Burkholderia pseudomallei and Burkholderia mallei are the causative agents of melioidosis and glanders, respectively. Both Gram-negative pathogens are endemic in many parts of the world. Although natural acquisition of these pathogens is rare in the majority of countries, these bacteria have recently gained much interest because of their potential as bioterrorism agents. In modern times, their potential destructive impact on public health has escalated owing to the ability of these pathogens to cause opportunistic infections in diabetic and perhaps otherwise immunocompromised people, two growing populations worldwide.

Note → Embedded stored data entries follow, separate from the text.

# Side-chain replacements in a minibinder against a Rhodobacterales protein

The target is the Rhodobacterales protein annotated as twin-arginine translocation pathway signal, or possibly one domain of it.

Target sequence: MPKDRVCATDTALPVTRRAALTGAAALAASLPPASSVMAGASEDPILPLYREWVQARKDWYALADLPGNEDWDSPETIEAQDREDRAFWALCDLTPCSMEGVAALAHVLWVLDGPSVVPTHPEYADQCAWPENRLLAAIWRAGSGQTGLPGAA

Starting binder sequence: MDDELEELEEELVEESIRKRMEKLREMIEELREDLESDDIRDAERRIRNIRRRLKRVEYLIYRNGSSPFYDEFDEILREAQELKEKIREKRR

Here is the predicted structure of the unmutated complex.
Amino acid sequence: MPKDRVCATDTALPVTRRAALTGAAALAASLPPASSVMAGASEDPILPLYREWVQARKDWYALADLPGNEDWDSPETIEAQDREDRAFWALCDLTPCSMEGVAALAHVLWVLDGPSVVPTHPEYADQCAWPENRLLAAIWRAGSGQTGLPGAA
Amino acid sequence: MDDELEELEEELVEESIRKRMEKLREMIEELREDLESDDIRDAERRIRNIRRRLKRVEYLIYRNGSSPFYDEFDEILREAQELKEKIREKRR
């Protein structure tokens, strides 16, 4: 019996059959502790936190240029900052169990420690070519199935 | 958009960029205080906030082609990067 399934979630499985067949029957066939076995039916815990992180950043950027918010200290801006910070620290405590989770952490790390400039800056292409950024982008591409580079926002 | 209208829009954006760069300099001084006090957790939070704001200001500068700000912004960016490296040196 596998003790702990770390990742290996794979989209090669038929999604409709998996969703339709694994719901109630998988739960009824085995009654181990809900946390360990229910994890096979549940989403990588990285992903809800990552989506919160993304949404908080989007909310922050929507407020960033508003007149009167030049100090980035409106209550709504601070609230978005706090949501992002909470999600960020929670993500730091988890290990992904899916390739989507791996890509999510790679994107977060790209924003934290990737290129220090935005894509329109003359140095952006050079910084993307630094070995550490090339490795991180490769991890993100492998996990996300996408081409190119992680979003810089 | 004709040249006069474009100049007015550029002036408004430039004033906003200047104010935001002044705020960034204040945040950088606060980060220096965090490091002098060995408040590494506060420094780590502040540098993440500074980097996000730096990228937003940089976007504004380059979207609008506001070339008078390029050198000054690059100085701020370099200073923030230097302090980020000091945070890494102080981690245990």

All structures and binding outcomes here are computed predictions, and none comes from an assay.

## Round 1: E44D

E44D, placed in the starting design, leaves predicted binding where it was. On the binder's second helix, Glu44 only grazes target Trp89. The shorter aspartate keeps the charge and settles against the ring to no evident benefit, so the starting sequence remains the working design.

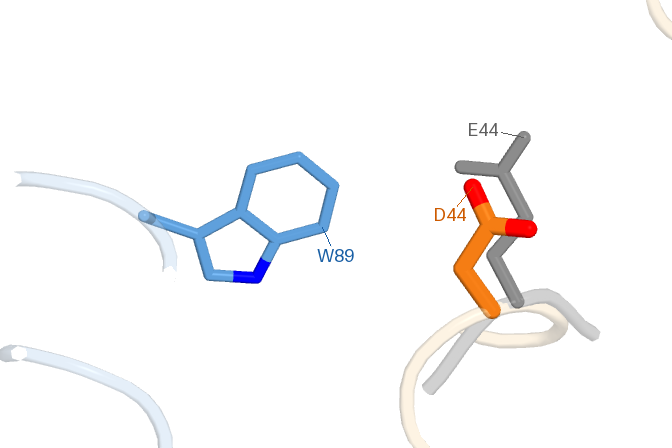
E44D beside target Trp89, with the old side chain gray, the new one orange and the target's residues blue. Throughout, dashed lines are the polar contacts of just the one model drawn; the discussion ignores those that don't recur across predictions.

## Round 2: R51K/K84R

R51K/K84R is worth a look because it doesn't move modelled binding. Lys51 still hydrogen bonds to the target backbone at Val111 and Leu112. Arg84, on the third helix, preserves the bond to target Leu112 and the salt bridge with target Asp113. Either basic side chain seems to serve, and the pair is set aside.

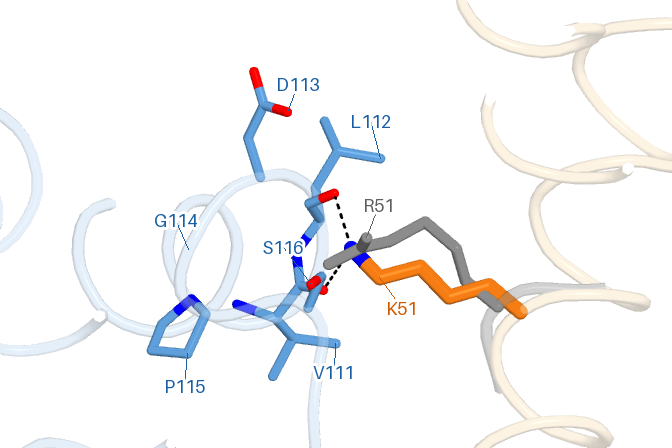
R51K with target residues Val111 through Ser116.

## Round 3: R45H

For both pathogens, severe infection in humans carries a high mortality rate, both species are recalcitrant to antibiotic therapy - B. pseudomallei more so than B. mallei - and no licensed vaccine exists for either prophylactic or therapeutic use. The potential malicious use of these organisms has accelerated the investigation of new ways to prevent and to treat the diseases. The availability of several B. pseudomallei and B. mallei genome sequences has greatly facilitated target identification and development of new therapeutics. This review provides a compilation of literature covering studies in antimelioidosis and antiglanders antimicrobial drug discovery, with a particular focus on potential novel therapeutic approaches to combat these diseases.

摘要

类鼻疽伯克霍尔德菌和鼻疽伯克霍尔德菌分别是类鼻疽和鼻疽的病原体。这两种革兰氏阴性病原体在世界上许多地区都有地方性流行。尽管在大多数国家,这些病原体的自然感染很少见,但由于它们可能被用作生物恐怖主义制剂,这些细菌最近引起了广泛关注。在现代,由于这些病原体能够在糖尿病患者和可能免疫功能低下的人中引起机会性感染,而糖尿病患者和可能免疫功能低下的人群在全球范围内不断增加,这些病原体对公众健康的潜在破坏性影响加剧了。对于这两种病原体,人类的严重感染都有很高的死亡率,这两种病原体对抗生素治疗都有耐药性——类鼻疽伯克霍尔德菌比鼻疽伯克霍尔德菌更耐药——而且都没有针对预防或治疗用途的许可疫苗。这些生物体的恶意使用加速了对预防和治疗这些疾病的新方法的研究。几个类鼻疽伯克霍尔德菌和鼻疽伯克霍尔德菌基因组序列的可用性极大地促进了靶标鉴定和新疗法的开发。这篇综述提供了一份涵盖抗类鼻疽和抗鼻疽抗菌药物发现研究的文献汇编,特别关注了对抗这些疾病的潜在新治疗方法。